═══ DATA EXCERPTS ═══
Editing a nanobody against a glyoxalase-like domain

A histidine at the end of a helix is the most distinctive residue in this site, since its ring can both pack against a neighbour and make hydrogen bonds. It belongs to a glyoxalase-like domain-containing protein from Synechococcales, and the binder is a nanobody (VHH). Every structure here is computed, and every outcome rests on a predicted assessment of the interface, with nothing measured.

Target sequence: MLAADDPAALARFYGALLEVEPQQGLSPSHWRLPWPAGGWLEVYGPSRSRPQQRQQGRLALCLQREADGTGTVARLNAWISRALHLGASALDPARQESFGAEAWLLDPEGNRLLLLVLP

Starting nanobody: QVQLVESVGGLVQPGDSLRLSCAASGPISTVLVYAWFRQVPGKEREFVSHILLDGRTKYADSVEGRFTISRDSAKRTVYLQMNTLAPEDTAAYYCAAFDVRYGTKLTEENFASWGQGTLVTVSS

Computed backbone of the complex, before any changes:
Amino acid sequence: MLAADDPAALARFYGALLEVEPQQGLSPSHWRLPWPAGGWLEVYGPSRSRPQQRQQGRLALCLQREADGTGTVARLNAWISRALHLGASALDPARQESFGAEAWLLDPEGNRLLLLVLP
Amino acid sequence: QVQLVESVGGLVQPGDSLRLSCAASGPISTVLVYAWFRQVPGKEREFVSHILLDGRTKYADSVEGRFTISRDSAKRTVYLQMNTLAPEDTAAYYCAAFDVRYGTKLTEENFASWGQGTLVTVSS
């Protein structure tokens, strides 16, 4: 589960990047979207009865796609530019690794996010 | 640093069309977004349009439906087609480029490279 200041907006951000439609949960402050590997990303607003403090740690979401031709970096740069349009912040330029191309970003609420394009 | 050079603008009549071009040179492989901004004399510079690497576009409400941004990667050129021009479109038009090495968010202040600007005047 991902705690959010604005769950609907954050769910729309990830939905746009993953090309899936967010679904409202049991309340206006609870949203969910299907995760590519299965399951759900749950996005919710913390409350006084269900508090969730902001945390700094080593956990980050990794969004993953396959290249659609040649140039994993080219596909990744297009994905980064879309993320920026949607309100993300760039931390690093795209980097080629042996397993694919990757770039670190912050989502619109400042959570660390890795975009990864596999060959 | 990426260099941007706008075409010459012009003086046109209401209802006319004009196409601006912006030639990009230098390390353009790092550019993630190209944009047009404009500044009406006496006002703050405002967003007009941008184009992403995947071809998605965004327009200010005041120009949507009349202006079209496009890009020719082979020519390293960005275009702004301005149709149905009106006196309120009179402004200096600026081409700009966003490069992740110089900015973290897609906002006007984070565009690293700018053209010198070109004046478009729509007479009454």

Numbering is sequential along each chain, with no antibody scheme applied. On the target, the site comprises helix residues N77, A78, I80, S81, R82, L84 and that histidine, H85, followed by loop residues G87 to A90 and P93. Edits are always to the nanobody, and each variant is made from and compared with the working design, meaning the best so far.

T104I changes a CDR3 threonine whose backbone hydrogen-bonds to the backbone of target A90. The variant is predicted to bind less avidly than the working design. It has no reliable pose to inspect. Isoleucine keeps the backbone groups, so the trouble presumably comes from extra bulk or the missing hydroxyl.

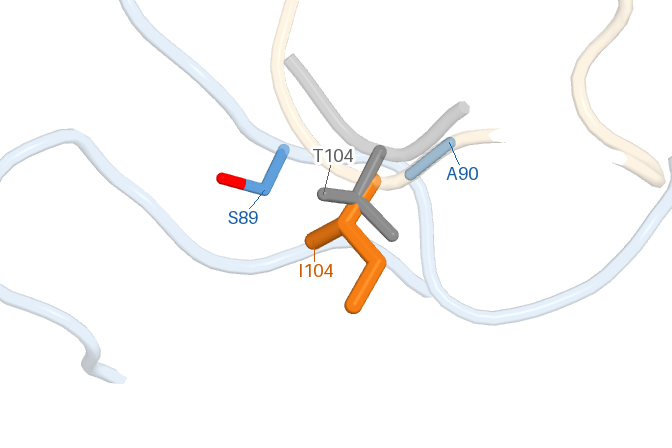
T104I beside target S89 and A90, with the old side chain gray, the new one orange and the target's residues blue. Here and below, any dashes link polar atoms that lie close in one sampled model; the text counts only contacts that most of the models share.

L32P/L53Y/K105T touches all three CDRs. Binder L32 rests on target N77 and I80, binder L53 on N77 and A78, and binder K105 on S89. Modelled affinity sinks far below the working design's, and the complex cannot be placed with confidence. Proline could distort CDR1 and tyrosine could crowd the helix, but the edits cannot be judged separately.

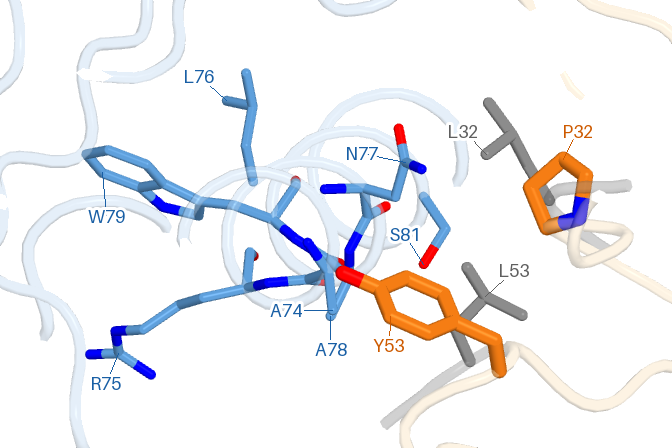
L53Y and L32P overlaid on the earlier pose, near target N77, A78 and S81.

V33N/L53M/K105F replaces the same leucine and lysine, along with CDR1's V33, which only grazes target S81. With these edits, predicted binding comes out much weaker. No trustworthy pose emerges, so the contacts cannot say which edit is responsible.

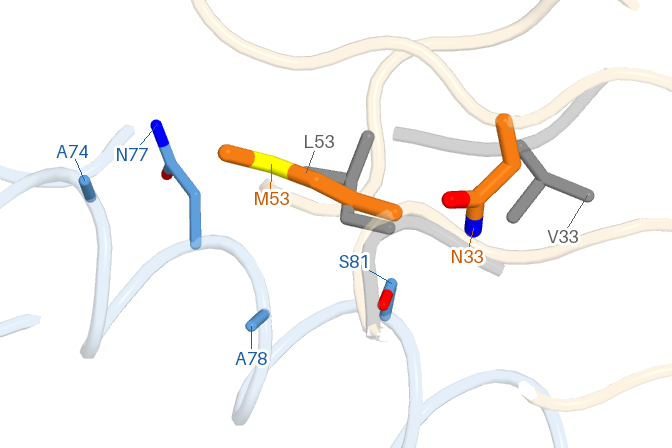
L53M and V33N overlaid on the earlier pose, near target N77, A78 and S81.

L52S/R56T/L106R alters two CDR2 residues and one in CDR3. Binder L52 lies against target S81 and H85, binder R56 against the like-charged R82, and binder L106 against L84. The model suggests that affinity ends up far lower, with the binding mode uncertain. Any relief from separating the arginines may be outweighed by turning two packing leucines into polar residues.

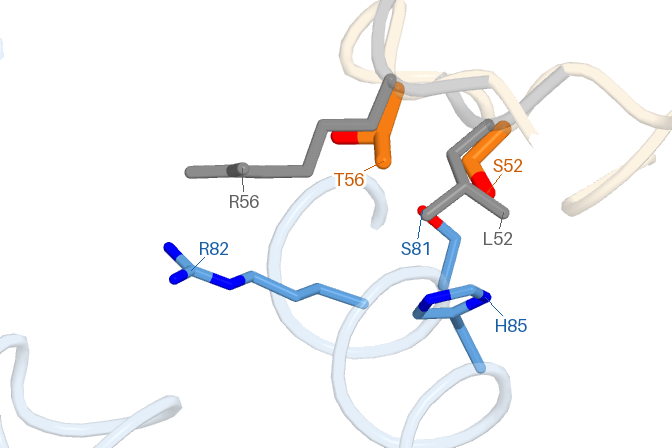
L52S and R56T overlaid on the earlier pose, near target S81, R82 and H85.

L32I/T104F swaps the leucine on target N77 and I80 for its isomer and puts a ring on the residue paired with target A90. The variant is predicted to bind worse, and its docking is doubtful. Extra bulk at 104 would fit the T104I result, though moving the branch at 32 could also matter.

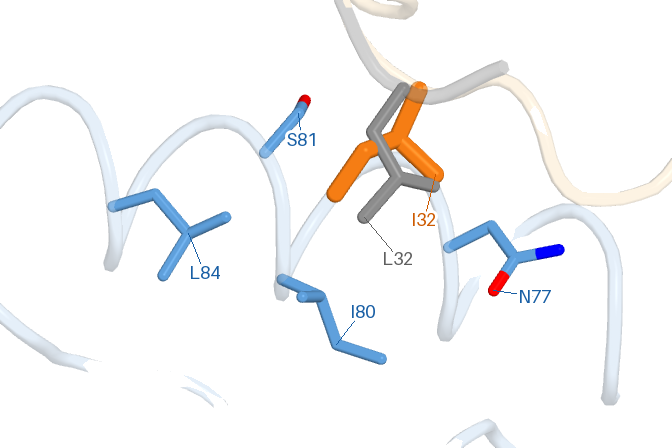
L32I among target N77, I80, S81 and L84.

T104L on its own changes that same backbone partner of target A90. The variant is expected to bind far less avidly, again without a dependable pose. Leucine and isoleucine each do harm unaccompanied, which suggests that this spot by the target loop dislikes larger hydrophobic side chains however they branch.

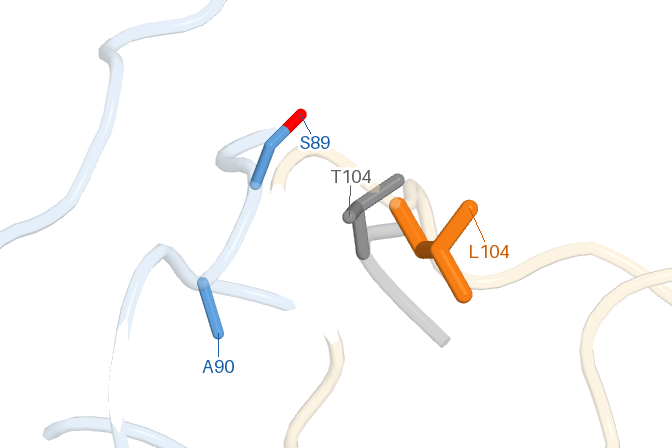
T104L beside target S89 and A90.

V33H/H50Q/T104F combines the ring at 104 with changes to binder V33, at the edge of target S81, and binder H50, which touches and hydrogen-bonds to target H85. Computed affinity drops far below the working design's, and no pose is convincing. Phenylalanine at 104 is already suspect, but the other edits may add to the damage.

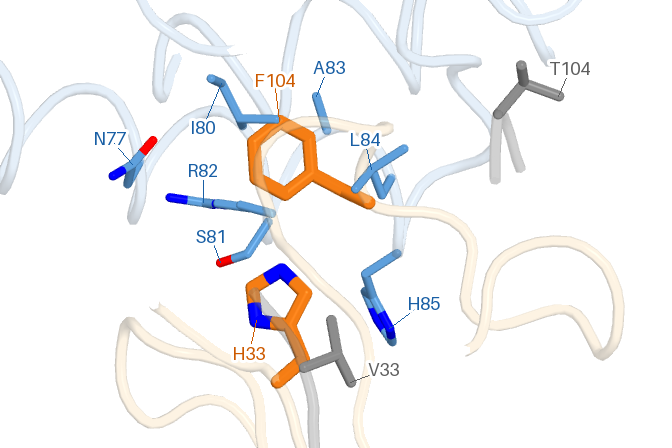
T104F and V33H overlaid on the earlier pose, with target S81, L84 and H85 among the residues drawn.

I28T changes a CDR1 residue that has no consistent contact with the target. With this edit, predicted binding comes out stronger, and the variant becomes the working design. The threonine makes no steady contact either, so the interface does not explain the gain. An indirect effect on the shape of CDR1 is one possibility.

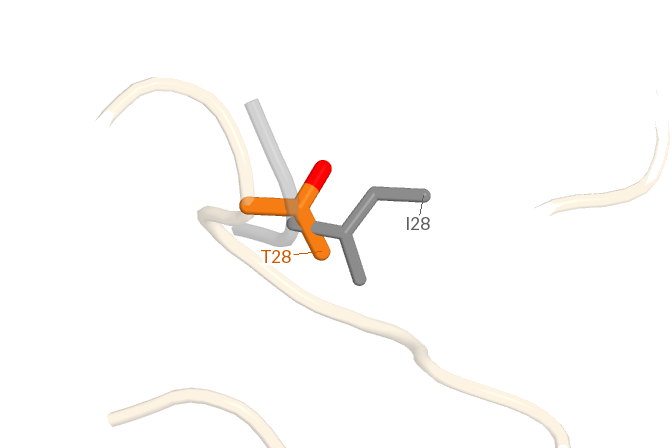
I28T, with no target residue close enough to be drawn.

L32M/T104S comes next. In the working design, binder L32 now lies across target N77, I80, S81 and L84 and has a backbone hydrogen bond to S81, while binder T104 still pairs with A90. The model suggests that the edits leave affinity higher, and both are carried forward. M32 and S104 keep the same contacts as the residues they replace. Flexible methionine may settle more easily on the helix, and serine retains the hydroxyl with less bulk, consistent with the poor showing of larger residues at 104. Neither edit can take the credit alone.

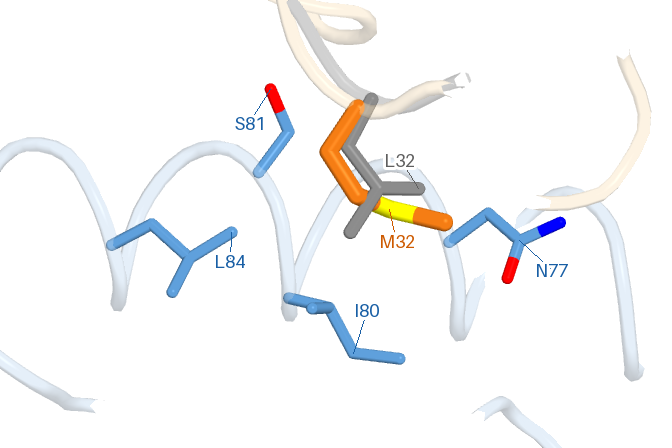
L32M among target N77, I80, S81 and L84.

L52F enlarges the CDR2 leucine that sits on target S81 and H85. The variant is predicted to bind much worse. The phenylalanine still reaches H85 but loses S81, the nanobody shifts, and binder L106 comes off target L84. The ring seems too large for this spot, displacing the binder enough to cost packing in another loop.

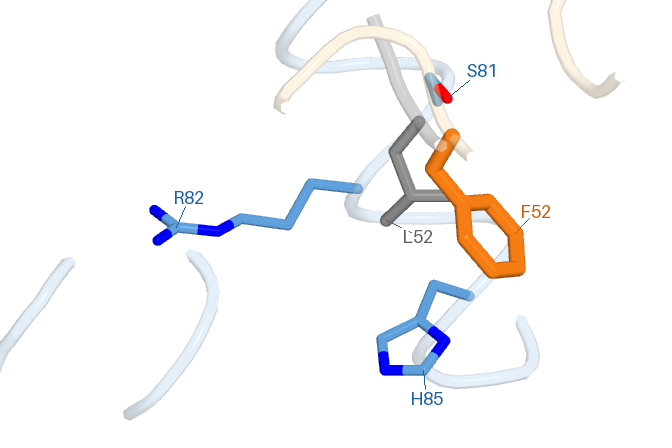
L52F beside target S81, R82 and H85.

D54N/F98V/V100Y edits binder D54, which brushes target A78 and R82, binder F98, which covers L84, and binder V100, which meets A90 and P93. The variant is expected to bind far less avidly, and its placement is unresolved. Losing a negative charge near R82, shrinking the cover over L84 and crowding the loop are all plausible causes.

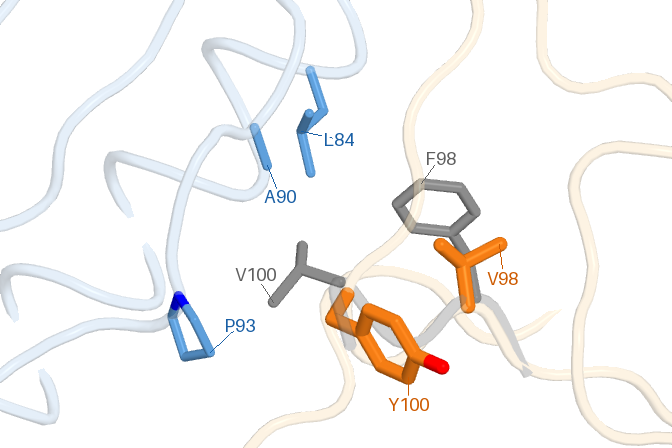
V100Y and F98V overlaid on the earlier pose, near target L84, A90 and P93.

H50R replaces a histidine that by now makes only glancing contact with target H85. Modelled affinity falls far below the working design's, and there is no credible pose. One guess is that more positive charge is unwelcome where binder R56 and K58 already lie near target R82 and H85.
═══
Write every entry out again exactly, dropping the pictures.

Editing a nanobody against a glyoxalase-like domain

A histidine at the end of a helix is the most distinctive residue in this site, since its ring can both pack against a neighbour and make hydrogen bonds. It belongs to a glyoxalase-like domain-containing protein from Synechococcales, and the binder is a nanobody (VHH). Every structure here is computed, and every outcome rests on a predicted assessment of the interface, with nothing measured.

Target sequence: MLAADDPAALARFYGALLEVEPQQGLSPSHWRLPWPAGGWLEVYGPSRSRPQQRQQGRLALCLQREADGTGTVARLNAWISRALHLGASALDPARQESFGAEAWLLDPEGNRLLLLVLP

Starting nanobody: QVQLVESVGGLVQPGDSLRLSCAASGPISTVLVYAWFRQVPGKEREFVSHILLDGRTKYADSVEGRFTISRDSAKRTVYLQMNTLAPEDTAAYYCAAFDVRYGTKLTEENFASWGQGTLVTVSS

Computed backbone of the complex, before any changes:
Amino acid sequence: MLAADDPAALARFYGALLEVEPQQGLSPSHWRLPWPAGGWLEVYGPSRSRPQQRQQGRLALCLQREADGTGTVARLNAWISRALHLGASALDPARQESFGAEAWLLDPEGNRLLLLVLP
Amino acid sequence: QVQLVESVGGLVQPGDSLRLSCAASGPISTVLVYAWFRQVPGKEREFVSHILLDGRTKYADSVEGRFTISRDSAKRTVYLQMNTLAPEDTAAYYCAAFDVRYGTKLTEENFASWGQGTLVTVSS
């Protein structure tokens, strides 16, 4: 589960990047979207009865796609530019690794996010 | 640093069309977004349009439906087609480029490279 200041907006951000439609949960402050590997990303607003403090740690979401031709970096740069349009912040330029191309970003609420394009 | 050079603008009549071009040179492989901004004399510079690497576009409400941004990667050129021009479109038009090495968010202040600007005047 991902705690959010604005769950609907954050769910729309990830939905746009993953090309899936967010679904409202049991309340206006609870949203969910299907995760590519299965399951759900749950996005919710913390409350006084269900508090969730902001945390700094080593956990980050990794969004993953396959290249659609040649140039994993080219596909990744297009994905980064879309993320920026949607309100993300760039931390690093795209980097080629042996397993694919990757770039670190912050989502619109400042959570660390890795975009990864596999060959 | 990426260099941007706008075409010459012009003086046109209401209802006319004009196409601006912006030639990009230098390390353009790092550019993630190209944009047009404009500044009406006496006002703050405002967003007009941008184009992403995947071809998605965004327009200010005041120009949507009349202006079209496009890009020719082979020519390293960005275009702004301005149709149905009106006196309120009179402004200096600026081409700009966003490069992740110089900015973290897609906002006007984070565009690293700018053209010198070109004046478009729509007479009454």

Numbering is sequential along each chain, with no antibody scheme applied. On the target, the site comprises helix residues N77, A78, I80, S81, R82, L84 and that histidine, H85, followed by loop residues G87 to A90 and P93. Edits are always to the nanobody, and each variant is made from and compared with the working design, meaning the best so far.

T104I changes a CDR3 threonine whose backbone hydrogen-bonds to the backbone of target A90. The variant is predicted to bind less avidly than the working design. It has no reliable pose to inspect. Isoleucine keeps the backbone groups, so the trouble presumably comes from extra bulk or the missing hydroxyl.

T104I beside target S89 and A90, with the old side chain gray, the new one orange and the target's residues blue. Here and below, any dashes link polar atoms that lie close in one sampled model; the text counts only contacts that most of the models share.

L32P/L53Y/K105T touches all three CDRs. Binder L32 rests on target N77 and I80, binder L53 on N77 and A78, and binder K105 on S89. Modelled affinity sinks far below the working design's, and the complex cannot be placed with confidence. Proline could distort CDR1 and tyrosine could crowd the helix, but the edits cannot be judged separately.

L53Y and L32P overlaid on the earlier pose, near target N77, A78 and S81.

V33N/L53M/K105F replaces the same leucine and lysine, along with CDR1's V33, which only grazes target S81. With these edits, predicted binding comes out much weaker. No trustworthy pose emerges, so the contacts cannot say which edit is responsible.

L53M and V33N overlaid on the earlier pose, near target N77, A78 and S81.

L52S/R56T/L106R alters two CDR2 residues and one in CDR3. Binder L52 lies against target S81 and H85, binder R56 against the like-charged R82, and binder L106 against L84. The model suggests that affinity ends up far lower, with the binding mode uncertain. Any relief from separating the arginines may be outweighed by turning two packing leucines into polar residues.

L52S and R56T overlaid on the earlier pose, near target S81, R82 and H85.

L32I/T104F swaps the leucine on target N77 and I80 for its isomer and puts a ring on the residue paired with target A90. The variant is predicted to bind worse, and its docking is doubtful. Extra bulk at 104 would fit the T104I result, though moving the branch at 32 could also matter.

L32I among target N77, I80, S81 and L84.

T104L on its own changes that same backbone partner of target A90. The variant is expected to bind far less avidly, again without a dependable pose. Leucine and isoleucine each do harm unaccompanied, which suggests that this spot by the target loop dislikes larger hydrophobic side chains however they branch.

T104L beside target S89 and A90.

V33H/H50Q/T104F combines the ring at 104 with changes to binder V33, at the edge of target S81, and binder H50, which touches and hydrogen-bonds to target H85. Computed affinity drops far below the working design's, and no pose is convincing. Phenylalanine at 104 is already suspect, but the other edits may add to the damage.

T104F and V33H overlaid on the earlier pose, with target S81, L84 and H85 among the residues drawn.

I28T changes a CDR1 residue that has no consistent contact with the target. With this edit, predicted binding comes out stronger, and the variant becomes the working design. The threonine makes no steady contact either, so the interface does not explain the gain. An indirect effect on the shape of CDR1 is one possibility.

I28T, with no target residue close enough to be drawn.

L32M/T104S comes next. In the working design, binder L32 now lies across target N77, I80, S81 and L84 and has a backbone hydrogen bond to S81, while binder T104 still pairs with A90. The model suggests that the edits leave affinity higher, and both are carried forward. M32 and S104 keep the same contacts as the residues they replace. Flexible methionine may settle more easily on the helix, and serine retains the hydroxyl with less bulk, consistent with the poor showing of larger residues at 104. Neither edit can take the credit alone.

L32M among target N77, I80, S81 and L84.

L52F enlarges the CDR2 leucine that sits on target S81 and H85. The variant is predicted to bind much worse. The phenylalanine still reaches H85 but loses S81, the nanobody shifts, and binder L106 comes off target L84. The ring seems too large for this spot, displacing the binder enough to cost packing in another loop.

L52F beside target S81, R82 and H85.

D54N/F98V/V100Y edits binder D54, which brushes target A78 and R82, binder F98, which covers L84, and binder V100, which meets A90 and P93. The variant is expected to bind far less avidly, and its placement is unresolved. Losing a negative charge near R82, shrinking the cover over L84 and crowding the loop are all plausible causes.

V100Y and F98V overlaid on the earlier pose, near target L84, A90 and P93.

H50R replaces a histidine that by now makes only glancing contact with target H85. Modelled affinity falls far below the working design's, and there is no credible pose. One guess is that more positive charge is unwelcome where binder R56 and K58 already lie near target R82 and H85.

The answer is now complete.